Walkabout Wednesday: angiogenisis is interesting, and more politics in the environment (surprise ...)

Angiogenisis is the formation of blood vessels, are your professors lazy, and politics taking over sage grouse management in Montana.


My Health

Eat your vegies! And drink tea and red wine. This interesting TED talk, byWilliam Li,  illustrates a nifty idea for cutting off cancer development by cutting the development of blood vessels to tumors. It also helps prevent the development of fat tissues and obesity! My take away: eat a diet with a diversity of fruits, vegies and spices in it. Sounds ideal to me!

Low carb diets help you lose weight, but exactly why is still debated. Kris Gunnars has a typically good summary post outlining the current thinking on this. I've certainly experienced the "reduced appetite" effect compared to my previous high carbohydrate diet.
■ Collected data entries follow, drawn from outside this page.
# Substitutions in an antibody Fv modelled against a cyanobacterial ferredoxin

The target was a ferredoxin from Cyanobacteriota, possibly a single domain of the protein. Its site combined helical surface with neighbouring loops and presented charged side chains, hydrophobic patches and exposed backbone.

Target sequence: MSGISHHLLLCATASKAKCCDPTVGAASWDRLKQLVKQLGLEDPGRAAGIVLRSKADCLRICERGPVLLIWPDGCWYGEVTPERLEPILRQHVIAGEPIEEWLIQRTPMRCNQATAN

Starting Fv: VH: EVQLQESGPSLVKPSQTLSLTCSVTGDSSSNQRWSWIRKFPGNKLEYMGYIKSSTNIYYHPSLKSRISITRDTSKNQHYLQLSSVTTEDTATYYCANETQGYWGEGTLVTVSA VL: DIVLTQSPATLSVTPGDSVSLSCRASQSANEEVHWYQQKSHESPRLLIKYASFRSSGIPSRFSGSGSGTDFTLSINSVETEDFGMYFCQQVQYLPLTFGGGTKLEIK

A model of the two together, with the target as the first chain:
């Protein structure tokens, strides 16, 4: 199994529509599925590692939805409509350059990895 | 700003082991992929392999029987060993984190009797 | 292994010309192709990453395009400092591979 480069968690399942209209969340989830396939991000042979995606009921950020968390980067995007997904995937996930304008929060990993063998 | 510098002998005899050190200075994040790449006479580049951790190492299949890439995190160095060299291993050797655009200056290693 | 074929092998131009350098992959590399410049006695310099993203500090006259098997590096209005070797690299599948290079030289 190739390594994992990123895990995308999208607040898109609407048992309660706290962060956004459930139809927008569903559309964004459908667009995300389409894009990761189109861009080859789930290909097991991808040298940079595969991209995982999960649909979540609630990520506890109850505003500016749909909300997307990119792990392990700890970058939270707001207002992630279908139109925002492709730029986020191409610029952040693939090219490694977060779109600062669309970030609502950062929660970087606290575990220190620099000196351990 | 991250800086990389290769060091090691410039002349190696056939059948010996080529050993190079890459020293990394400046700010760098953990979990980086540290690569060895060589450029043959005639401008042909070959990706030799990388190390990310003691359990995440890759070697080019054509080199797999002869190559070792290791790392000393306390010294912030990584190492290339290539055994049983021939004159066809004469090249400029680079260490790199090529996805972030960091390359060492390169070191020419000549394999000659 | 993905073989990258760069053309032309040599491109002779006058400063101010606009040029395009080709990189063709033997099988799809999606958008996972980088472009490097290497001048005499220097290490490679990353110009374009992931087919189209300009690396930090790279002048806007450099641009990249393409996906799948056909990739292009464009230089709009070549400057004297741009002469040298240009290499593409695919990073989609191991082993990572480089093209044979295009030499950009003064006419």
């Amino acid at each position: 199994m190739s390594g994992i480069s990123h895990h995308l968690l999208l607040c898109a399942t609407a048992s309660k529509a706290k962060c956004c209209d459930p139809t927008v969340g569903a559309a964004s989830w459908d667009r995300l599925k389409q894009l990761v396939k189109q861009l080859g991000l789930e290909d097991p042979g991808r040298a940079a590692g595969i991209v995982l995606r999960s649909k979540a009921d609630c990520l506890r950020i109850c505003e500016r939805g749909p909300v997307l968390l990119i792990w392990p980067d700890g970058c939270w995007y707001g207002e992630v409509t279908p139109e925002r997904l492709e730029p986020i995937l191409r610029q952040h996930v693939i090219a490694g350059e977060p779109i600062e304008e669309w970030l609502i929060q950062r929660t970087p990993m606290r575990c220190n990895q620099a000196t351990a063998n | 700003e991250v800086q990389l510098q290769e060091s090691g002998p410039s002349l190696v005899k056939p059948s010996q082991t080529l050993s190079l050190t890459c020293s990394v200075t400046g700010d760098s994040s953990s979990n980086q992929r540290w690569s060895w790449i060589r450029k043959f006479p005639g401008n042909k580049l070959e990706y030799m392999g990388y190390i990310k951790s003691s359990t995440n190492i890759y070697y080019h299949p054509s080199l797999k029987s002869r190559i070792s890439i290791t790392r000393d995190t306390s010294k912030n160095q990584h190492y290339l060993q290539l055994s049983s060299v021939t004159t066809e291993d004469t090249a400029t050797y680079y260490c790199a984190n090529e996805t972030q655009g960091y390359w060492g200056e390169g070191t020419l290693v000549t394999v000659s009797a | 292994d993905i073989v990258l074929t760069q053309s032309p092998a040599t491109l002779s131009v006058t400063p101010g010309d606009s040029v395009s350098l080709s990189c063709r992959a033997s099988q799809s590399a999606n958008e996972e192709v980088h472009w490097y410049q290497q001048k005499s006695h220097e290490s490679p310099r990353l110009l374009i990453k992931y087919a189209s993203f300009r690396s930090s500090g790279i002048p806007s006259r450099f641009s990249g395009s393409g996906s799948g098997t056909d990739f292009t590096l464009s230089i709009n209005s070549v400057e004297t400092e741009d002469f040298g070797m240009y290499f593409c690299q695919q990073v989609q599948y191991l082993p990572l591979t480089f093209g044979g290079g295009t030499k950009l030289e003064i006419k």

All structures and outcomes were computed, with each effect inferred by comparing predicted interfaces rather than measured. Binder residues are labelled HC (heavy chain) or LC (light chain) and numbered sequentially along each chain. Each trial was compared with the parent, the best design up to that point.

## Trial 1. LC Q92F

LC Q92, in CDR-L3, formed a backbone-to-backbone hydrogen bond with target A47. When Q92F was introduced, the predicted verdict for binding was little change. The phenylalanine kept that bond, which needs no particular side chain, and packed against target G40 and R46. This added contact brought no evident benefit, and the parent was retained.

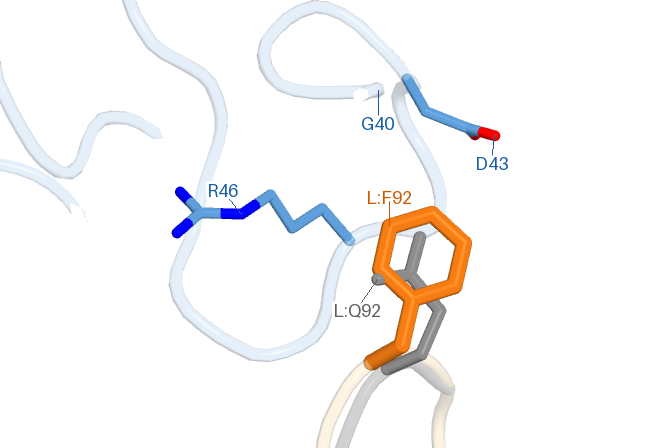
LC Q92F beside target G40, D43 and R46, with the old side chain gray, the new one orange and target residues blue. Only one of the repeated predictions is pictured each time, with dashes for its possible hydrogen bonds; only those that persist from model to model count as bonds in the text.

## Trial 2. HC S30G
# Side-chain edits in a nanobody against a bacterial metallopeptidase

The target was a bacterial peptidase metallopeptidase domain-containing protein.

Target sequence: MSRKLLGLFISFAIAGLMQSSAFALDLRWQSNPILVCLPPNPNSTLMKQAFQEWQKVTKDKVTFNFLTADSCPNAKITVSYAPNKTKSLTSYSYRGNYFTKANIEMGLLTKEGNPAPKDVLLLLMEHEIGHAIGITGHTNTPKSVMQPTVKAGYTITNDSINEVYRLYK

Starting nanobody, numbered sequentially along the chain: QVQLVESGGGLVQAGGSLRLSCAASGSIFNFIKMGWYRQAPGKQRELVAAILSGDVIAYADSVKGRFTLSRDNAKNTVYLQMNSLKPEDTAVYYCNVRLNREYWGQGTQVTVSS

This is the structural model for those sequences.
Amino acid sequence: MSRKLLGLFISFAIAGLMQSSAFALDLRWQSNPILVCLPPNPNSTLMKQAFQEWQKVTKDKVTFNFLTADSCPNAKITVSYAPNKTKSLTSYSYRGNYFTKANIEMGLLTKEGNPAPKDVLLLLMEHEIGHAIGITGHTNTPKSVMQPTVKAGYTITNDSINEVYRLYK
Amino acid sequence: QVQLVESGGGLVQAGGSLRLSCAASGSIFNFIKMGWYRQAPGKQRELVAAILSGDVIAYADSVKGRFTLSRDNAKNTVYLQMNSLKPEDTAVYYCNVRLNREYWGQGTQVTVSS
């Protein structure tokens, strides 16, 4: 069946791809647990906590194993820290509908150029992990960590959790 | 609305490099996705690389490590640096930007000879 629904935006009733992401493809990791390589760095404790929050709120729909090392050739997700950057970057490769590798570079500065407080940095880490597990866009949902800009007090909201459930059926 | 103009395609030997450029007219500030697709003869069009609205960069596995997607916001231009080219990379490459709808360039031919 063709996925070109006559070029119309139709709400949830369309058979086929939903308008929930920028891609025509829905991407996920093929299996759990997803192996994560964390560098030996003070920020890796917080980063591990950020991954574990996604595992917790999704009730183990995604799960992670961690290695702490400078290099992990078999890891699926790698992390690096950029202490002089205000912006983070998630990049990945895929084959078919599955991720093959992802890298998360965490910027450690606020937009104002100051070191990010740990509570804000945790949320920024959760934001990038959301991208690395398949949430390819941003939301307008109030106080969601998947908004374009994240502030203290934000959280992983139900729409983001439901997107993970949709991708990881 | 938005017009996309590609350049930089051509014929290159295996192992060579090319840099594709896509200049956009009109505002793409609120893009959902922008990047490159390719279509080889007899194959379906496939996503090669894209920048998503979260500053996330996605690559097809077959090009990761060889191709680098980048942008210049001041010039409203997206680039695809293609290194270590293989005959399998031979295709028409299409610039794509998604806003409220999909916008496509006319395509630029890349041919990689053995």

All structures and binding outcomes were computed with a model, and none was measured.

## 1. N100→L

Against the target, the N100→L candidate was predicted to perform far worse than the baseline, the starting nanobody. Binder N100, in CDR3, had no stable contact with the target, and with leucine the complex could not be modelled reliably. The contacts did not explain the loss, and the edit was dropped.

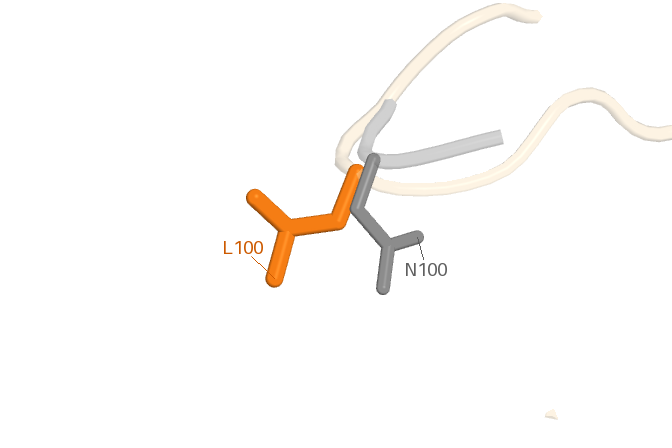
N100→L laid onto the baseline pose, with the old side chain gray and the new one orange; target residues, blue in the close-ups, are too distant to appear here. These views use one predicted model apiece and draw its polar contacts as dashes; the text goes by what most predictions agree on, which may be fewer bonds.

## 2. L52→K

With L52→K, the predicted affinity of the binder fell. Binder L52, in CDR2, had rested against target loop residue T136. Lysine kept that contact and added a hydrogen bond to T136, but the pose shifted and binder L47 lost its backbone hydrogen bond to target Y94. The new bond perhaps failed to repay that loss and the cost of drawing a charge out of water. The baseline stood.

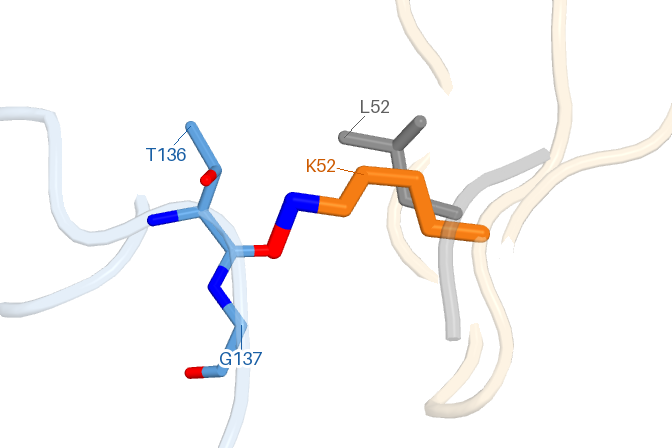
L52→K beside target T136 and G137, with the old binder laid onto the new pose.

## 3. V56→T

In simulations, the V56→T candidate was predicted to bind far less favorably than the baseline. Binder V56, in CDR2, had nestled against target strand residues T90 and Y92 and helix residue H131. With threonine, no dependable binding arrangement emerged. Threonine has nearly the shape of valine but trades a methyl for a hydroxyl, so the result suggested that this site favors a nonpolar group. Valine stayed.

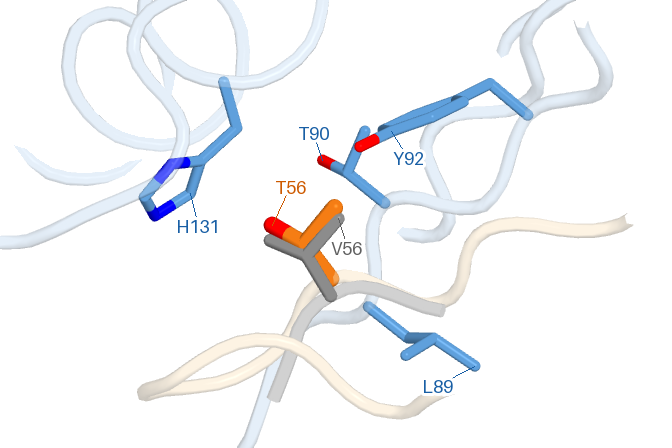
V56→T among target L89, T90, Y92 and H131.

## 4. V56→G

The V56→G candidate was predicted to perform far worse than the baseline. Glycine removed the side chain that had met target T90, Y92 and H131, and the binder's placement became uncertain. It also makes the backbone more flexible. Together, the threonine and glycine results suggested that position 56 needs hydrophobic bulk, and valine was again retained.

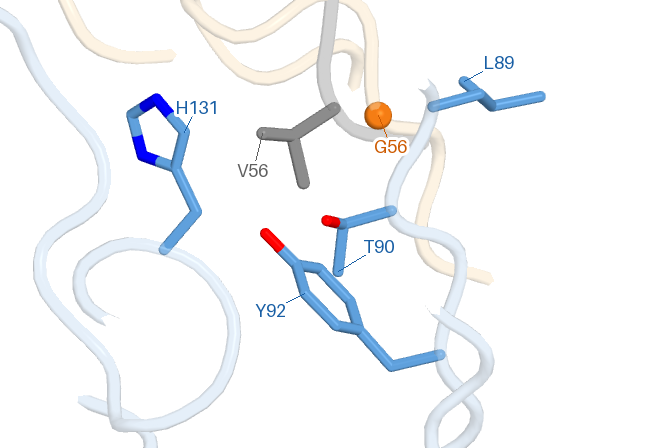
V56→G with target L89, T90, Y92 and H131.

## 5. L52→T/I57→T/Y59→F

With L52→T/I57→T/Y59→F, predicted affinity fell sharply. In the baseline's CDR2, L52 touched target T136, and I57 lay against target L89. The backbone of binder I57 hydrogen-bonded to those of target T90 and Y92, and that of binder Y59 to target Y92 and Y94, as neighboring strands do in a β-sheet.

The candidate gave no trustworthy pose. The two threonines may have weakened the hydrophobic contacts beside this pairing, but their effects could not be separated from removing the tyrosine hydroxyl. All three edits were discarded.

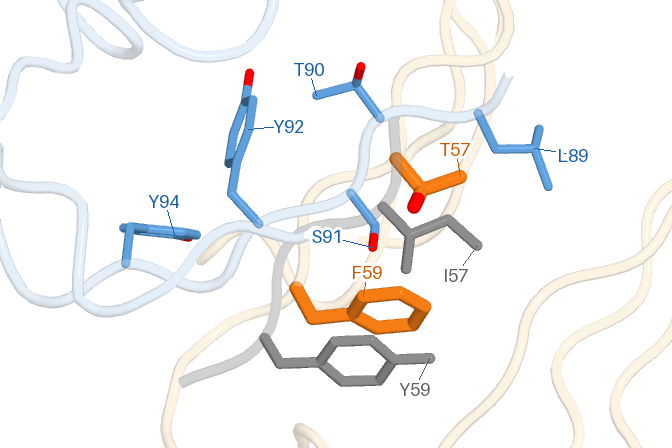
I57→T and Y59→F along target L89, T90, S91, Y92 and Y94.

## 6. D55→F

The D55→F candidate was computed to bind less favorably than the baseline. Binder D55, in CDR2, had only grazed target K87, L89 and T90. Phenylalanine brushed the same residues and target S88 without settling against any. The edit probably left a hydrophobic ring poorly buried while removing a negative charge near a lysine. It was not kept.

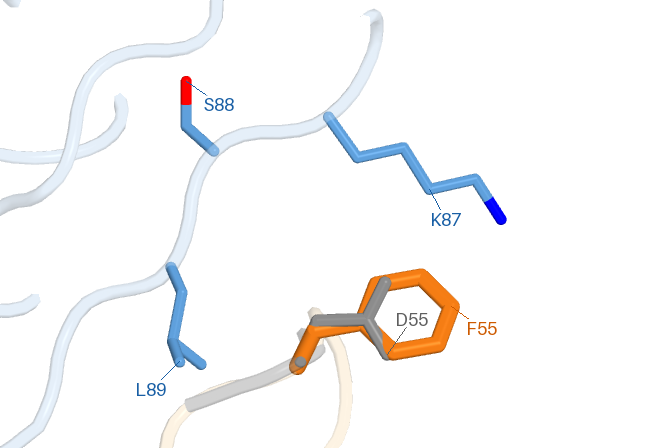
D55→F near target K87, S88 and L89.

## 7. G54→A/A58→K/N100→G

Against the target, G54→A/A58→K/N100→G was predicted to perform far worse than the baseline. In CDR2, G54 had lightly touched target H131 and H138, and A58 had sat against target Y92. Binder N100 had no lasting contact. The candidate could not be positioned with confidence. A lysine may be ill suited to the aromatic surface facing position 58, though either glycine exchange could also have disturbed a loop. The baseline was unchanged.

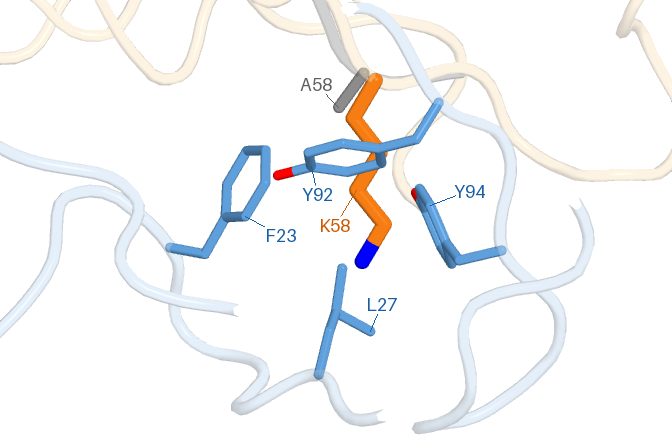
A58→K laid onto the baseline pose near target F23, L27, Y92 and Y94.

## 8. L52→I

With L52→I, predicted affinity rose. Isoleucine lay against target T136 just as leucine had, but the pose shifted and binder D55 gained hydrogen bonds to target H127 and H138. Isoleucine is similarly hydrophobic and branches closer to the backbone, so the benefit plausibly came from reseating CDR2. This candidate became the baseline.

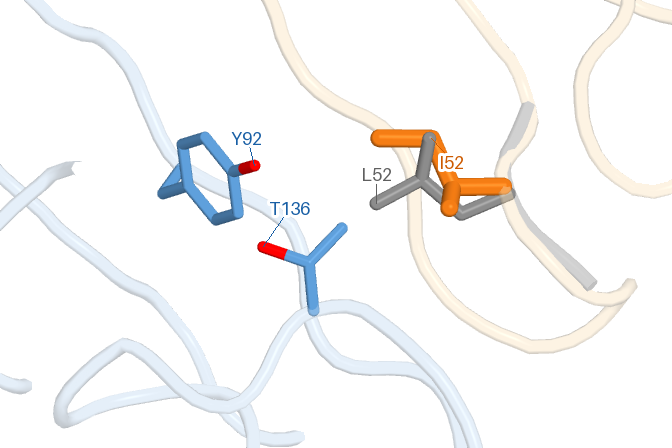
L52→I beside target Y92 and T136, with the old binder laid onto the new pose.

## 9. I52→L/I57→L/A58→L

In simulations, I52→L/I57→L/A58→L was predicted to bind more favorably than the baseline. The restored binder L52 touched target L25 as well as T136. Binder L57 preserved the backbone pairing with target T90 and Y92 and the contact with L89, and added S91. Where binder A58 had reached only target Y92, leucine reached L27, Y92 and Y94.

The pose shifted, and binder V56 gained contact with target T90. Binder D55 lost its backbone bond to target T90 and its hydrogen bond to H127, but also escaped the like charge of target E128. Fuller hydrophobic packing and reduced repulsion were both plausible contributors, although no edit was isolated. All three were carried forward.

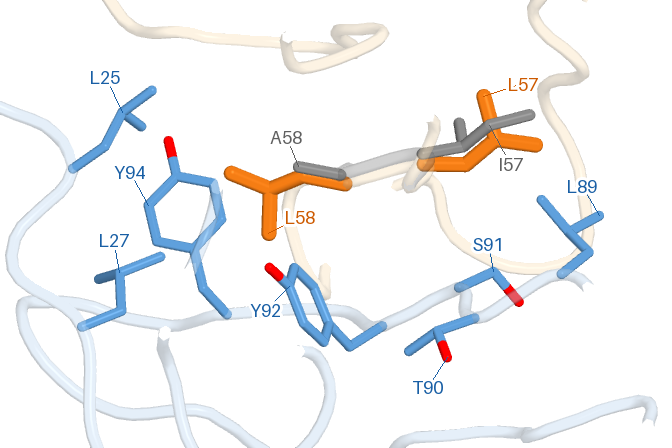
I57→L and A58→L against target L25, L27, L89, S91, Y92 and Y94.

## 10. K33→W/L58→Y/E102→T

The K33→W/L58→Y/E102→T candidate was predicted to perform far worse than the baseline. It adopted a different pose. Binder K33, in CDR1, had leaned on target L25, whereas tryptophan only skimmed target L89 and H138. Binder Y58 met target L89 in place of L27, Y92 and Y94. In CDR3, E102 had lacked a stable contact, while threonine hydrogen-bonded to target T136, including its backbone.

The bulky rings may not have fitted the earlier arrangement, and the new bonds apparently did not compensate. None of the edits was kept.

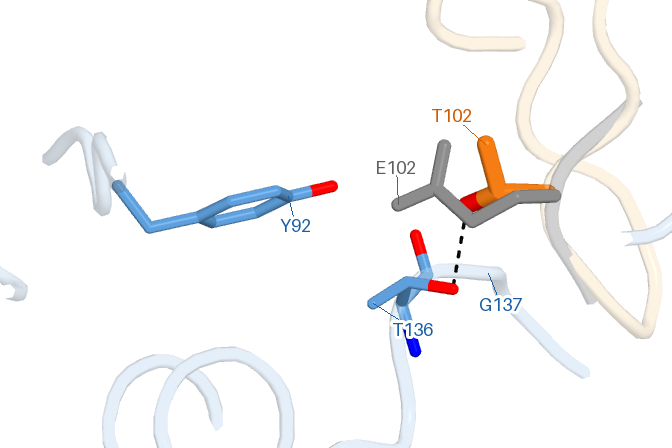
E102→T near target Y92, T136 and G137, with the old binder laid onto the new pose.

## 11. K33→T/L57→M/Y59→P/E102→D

I'm not sure about the reduced variety thing ... I mean, yes, in my case, but that's because I'm trying to satisfy other constraints like only using humanely raised animal protein and minimizing cost. I can see that people have trouble staying on a "diet" for any length of time*. That's why I like the idea of a "Way of Eating" or WOE. I significantly changed my WOE twice in my life, and had no trouble maintaining either for years.

I haven't had time to dig into this meta-analysis yet, but they take an interesting approach. They conduct a modern meta-analysis of randomized controlled trials (ie. the gold standard) of the effects of dietary fat on heart diease, but they restrict the studies to those available when the low-fat dietary guidelines were introduced in 1977 (USA) and 1983 (UK). From the abstract:
The reductions in mean serum cholesterol levels were significantly higher in the intervention groups; this did not result in significant differences in CHD or all-cause mortality.
Hmm. Yep. So, no evidence, in other words. Nothing's changed since then!

Your Education

Governor Scott Walker of Wisconsin suggested that professors could teach an extra course each. This is a brilliant response. Trade offs all around. 

Not really about education, but it turns out that private companies are investing less in basic and applied research. Given the current trend towards reduced federal funding, I was also interested to see the current levels of public R&D investment in the context of a few more decades worth of numbers. Historically we're not doing too bad right now, although it is mostly because of the 2nd Bush administration's massive investment in medical research. The agencies that fund what I do, NSF and USDA, are still looking pretty sad. 

Our Environment

You know things are getting political when a state legislature overrules a state commission on game regulations. It is worth noting that state biologists had recommended closing hunting statewide already, but the commissioners elected to ignore that advice. Politics. 

*Although, people don't seem to have any trouble staying on the Standard American Diet (SAD).